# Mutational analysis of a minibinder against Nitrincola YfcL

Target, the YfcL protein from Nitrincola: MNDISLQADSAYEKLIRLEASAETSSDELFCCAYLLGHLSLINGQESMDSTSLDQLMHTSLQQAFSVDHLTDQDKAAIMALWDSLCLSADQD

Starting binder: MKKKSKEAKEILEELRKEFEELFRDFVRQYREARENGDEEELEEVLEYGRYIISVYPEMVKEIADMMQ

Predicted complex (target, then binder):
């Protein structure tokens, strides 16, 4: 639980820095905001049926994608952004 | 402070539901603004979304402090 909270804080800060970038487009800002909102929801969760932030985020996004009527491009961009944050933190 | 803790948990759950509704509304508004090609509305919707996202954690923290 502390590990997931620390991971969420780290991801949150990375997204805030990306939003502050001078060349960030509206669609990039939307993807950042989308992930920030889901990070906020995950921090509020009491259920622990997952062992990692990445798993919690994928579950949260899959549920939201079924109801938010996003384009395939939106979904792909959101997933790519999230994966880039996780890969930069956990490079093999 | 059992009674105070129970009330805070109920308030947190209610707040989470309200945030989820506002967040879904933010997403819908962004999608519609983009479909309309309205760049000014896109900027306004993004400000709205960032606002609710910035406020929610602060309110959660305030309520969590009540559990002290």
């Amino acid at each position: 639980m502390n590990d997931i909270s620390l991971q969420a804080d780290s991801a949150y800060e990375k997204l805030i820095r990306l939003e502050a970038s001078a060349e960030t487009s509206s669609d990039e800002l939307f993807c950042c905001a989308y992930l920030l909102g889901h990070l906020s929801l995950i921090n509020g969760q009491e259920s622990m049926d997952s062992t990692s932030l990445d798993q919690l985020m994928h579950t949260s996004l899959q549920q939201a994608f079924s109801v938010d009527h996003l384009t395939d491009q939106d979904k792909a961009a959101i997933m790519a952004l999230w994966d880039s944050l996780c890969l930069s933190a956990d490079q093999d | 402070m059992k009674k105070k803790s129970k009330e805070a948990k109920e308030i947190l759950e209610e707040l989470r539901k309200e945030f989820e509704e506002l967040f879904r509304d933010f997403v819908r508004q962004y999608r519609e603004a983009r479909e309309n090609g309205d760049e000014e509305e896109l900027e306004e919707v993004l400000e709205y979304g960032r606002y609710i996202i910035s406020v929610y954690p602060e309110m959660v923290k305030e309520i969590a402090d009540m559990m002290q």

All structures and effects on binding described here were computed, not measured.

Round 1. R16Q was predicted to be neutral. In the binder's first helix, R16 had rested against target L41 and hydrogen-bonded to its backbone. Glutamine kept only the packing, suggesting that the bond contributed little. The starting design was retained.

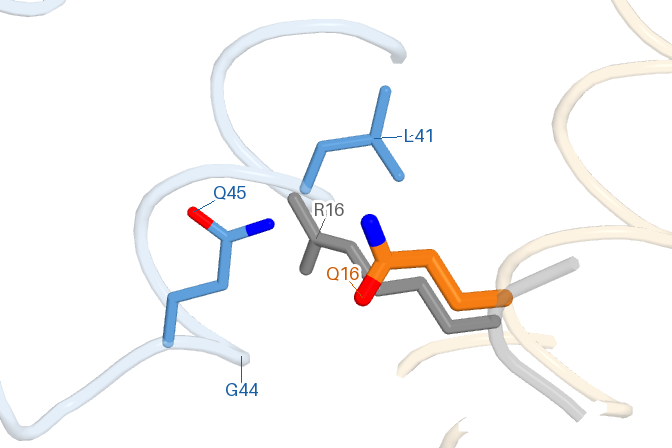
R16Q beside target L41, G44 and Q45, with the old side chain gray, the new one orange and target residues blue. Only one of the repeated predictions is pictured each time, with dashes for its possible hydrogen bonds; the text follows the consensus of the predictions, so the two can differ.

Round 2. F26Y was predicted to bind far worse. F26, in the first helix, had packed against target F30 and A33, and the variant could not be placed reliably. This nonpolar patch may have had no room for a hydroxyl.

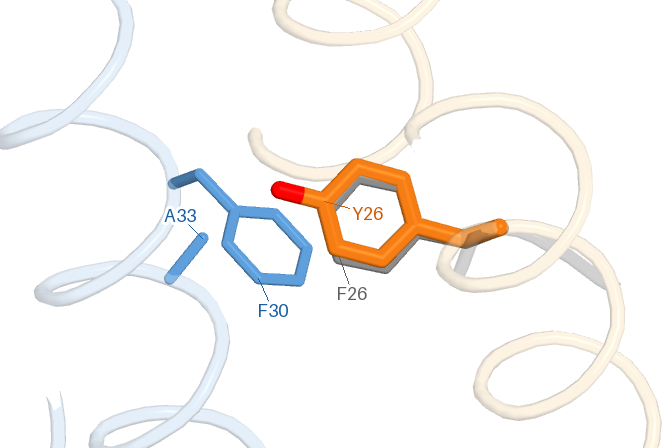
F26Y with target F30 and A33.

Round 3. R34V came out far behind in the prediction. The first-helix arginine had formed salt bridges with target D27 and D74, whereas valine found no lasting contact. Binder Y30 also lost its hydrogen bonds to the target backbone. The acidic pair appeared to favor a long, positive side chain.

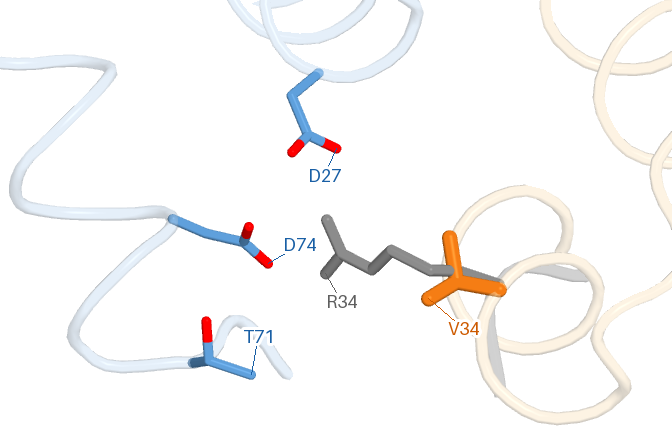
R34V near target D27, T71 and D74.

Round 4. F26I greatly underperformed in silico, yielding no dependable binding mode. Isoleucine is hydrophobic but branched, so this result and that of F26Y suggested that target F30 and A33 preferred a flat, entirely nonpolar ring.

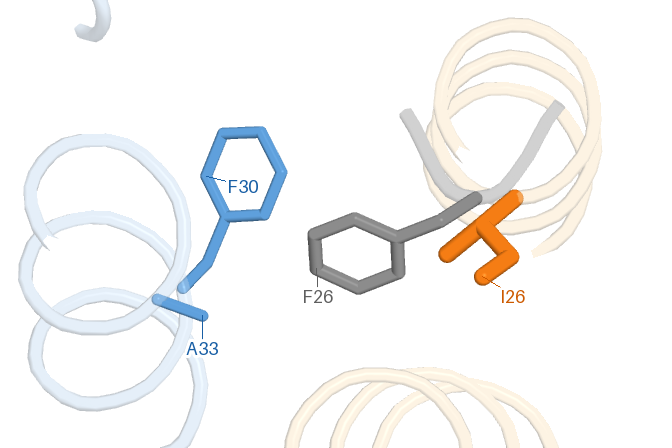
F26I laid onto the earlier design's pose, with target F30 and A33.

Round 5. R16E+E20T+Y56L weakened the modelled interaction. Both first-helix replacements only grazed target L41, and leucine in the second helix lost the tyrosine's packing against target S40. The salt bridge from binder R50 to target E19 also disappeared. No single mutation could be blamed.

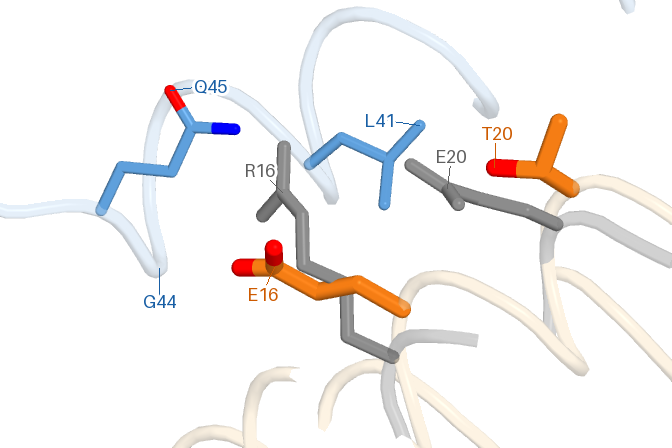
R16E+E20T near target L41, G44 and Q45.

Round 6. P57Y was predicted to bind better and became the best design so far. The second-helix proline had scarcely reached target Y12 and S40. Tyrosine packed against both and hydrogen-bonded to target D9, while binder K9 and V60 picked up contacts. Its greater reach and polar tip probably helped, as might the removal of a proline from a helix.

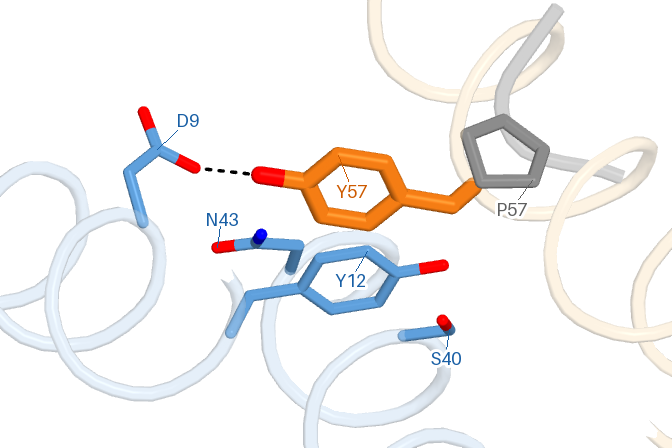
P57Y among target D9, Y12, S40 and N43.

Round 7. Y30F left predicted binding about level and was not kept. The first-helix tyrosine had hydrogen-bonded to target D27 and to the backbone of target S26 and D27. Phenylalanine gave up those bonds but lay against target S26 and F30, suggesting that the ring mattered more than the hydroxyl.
- - -
**REQUIRED WORK**
Retype, exactly and with no pictures, everything above from the line with "R34V near target D27, T71 and D74." down to the line with "P57Y among target D9, Y12, S40 and N43.", both included.

**RESPONSE AREA**
R34V near target D27, T71 and D74.

Round 4. F26I greatly underperformed in silico, yielding no dependable binding mode. Isoleucine is hydrophobic but branched, so this result and that of F26Y suggested that target F30 and A33 preferred a flat, entirely nonpolar ring.

F26I laid onto the earlier design's pose, with target F30 and A33.

Round 5. R16E+E20T+Y56L weakened the modelled interaction. Both first-helix replacements only grazed target L41, and leucine in the second helix lost the tyrosine's packing against target S40. The salt bridge from binder R50 to target E19 also disappeared. No single mutation could be blamed.

R16E+E20T near target L41, G44 and Q45.

Round 6. P57Y was predicted to bind better and became the best design so far. The second-helix proline had scarcely reached target Y12 and S40. Tyrosine packed against both and hydrogen-bonded to target D9, while binder K9 and V60 picked up contacts. Its greater reach and polar tip probably helped, as might the removal of a proline from a helix.

P57Y among target D9, Y12, S40 and N43.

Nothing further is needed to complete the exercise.